Une expérimentation sans résultat probant
Depuis 2018, le championnat français autorisait douze remplacements, contre huit dans les autres compétitions professionnelles. Cette mesure, censée mieux préserver la santé des joueurs, « n’a produit aucune amélioration probante », selon la LNR et la FFR. « Nous avons la durée moyenne de match la plus importante au monde et des postes au temps de jeu effectif le plus faible au monde », souligne Mathieu Raynal, responsable de la cellule de haute performance de l’arbitrage français. « Il y a une vraie volonté des entraîneurs d’augmenter le rythme des matchs.
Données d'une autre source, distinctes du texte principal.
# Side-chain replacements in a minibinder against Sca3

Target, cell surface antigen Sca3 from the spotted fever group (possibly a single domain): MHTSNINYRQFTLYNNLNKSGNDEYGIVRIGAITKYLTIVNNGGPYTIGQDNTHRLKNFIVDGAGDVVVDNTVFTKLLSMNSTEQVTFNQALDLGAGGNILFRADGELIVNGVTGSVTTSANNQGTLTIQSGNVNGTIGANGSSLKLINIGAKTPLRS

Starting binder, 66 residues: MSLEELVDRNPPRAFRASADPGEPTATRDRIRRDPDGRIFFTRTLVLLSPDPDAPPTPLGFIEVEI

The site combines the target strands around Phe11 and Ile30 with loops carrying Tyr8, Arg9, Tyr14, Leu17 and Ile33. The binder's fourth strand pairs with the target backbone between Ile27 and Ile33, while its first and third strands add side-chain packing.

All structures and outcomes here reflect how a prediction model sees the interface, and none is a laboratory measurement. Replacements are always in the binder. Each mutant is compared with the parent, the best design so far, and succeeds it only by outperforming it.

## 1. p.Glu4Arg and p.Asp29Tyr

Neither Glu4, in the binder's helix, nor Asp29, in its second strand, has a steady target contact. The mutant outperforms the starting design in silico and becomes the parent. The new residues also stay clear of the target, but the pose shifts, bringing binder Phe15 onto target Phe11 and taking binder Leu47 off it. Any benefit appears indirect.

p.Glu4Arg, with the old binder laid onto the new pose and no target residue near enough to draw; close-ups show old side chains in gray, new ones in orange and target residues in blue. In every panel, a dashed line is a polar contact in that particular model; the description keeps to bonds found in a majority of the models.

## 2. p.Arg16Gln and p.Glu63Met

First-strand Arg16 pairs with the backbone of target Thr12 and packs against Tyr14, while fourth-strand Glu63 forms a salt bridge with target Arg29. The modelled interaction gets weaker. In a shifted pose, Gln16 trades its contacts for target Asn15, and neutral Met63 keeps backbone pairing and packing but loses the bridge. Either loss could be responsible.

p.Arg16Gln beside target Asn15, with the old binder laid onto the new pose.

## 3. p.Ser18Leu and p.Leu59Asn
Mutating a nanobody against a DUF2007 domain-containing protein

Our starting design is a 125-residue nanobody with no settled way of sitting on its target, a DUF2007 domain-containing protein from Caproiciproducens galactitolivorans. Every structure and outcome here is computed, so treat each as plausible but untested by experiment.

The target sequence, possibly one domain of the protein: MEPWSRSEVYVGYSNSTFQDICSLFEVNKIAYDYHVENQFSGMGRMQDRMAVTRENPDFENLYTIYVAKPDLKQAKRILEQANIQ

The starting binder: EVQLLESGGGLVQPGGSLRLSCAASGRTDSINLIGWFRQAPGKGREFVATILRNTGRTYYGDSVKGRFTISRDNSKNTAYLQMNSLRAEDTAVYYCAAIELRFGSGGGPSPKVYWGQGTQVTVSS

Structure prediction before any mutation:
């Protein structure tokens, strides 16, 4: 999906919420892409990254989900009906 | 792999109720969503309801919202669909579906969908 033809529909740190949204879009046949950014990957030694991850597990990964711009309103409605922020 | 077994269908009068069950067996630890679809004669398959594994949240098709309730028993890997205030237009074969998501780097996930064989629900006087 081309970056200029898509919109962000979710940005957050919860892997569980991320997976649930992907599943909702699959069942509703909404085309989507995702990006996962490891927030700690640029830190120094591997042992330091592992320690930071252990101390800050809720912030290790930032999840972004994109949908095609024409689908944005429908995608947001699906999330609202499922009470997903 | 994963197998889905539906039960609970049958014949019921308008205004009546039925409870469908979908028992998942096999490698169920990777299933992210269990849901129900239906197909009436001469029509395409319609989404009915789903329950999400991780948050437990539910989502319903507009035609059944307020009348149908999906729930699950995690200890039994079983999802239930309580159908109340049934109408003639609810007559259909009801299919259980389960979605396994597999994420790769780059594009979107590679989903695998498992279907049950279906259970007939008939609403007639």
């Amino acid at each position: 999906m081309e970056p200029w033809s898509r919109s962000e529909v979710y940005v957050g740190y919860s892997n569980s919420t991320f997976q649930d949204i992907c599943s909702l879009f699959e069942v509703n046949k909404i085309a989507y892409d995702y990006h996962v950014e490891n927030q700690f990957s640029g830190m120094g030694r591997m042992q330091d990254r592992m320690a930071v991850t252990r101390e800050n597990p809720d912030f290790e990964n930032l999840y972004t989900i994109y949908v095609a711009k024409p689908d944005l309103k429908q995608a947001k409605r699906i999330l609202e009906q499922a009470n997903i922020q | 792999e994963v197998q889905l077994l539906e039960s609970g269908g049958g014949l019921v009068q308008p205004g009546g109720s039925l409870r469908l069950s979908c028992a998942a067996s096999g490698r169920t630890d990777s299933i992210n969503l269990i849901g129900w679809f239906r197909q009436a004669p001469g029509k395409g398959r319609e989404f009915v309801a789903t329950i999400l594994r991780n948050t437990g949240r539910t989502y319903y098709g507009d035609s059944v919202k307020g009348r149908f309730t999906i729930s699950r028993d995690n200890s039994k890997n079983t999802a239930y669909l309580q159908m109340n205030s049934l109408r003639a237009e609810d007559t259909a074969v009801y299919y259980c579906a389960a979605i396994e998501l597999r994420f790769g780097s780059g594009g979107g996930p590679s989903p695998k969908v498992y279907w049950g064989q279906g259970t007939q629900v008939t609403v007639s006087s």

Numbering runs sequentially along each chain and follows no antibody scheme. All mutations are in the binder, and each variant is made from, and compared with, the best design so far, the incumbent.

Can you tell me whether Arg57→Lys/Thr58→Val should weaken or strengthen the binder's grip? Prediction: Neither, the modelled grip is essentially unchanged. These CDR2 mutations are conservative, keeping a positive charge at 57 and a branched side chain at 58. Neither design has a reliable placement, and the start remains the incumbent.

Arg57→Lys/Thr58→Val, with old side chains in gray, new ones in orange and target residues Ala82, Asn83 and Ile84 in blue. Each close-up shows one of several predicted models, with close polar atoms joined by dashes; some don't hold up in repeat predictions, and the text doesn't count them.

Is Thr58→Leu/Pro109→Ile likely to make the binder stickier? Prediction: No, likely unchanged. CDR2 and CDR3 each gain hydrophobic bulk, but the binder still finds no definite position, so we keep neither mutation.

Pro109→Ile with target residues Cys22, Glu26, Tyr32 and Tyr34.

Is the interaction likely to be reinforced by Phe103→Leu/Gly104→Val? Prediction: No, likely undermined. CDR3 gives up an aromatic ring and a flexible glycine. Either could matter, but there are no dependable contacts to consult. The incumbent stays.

Pour ça, il faut agir sur deux paramètres : augmenter le temps de jeu effectif et baisser la durée des matchs. »
Alignement avec les standards internationaux
Ce changement met fin à une incohérence : les managers français pouvaient effectuer douze changements en championnat, mais seulement huit en Champions Cup. Malgré cela, les clubs hexagonaux ont remporté les cinq dernières éditions de la Coupe d’Europe. Cet alignement est aussi une bonne nouvelle pour le sélectionneur Fabien Galthié, qui pourra compter sur des joueurs préparés à jouer plus longtemps, à un an de la Coupe du monde en Australie. Les récentes défaites des Bleus se sont souvent jouées dans les vingt dernières minutes, avec un écart de points défavorable entre la 60e et la 80e minute.
Réactions des acteurs
Malik Hamadache, président de Provale, le syndicat des joueurs, déclare : « Puisque passer de huit à douze changements n’a pas eu de vrai impact sur la santé des joueurs, on est d’accord pour revenir à huit. En revanche, pourquoi ne pas augmenter le nombre de remplaçants sur le banc ? Cela donnerait plus d’options aux managers et permettrait de mieux cibler le coaching selon la physionomie des matchs et la fatigue des joueurs. » Cette option a été envisagée mais finalement pas retenue.
Autres mesures pour accélérer le jeu
La Ligue et la Fédération comptent également demander à World Rugby de réduire le temps accordé pour taper une pénalité et une transformation à 45 secondes, contre 60 secondes actuellement (90 secondes jusqu’en 2023). L’objectif est d’augmenter encore le rythme des matchs.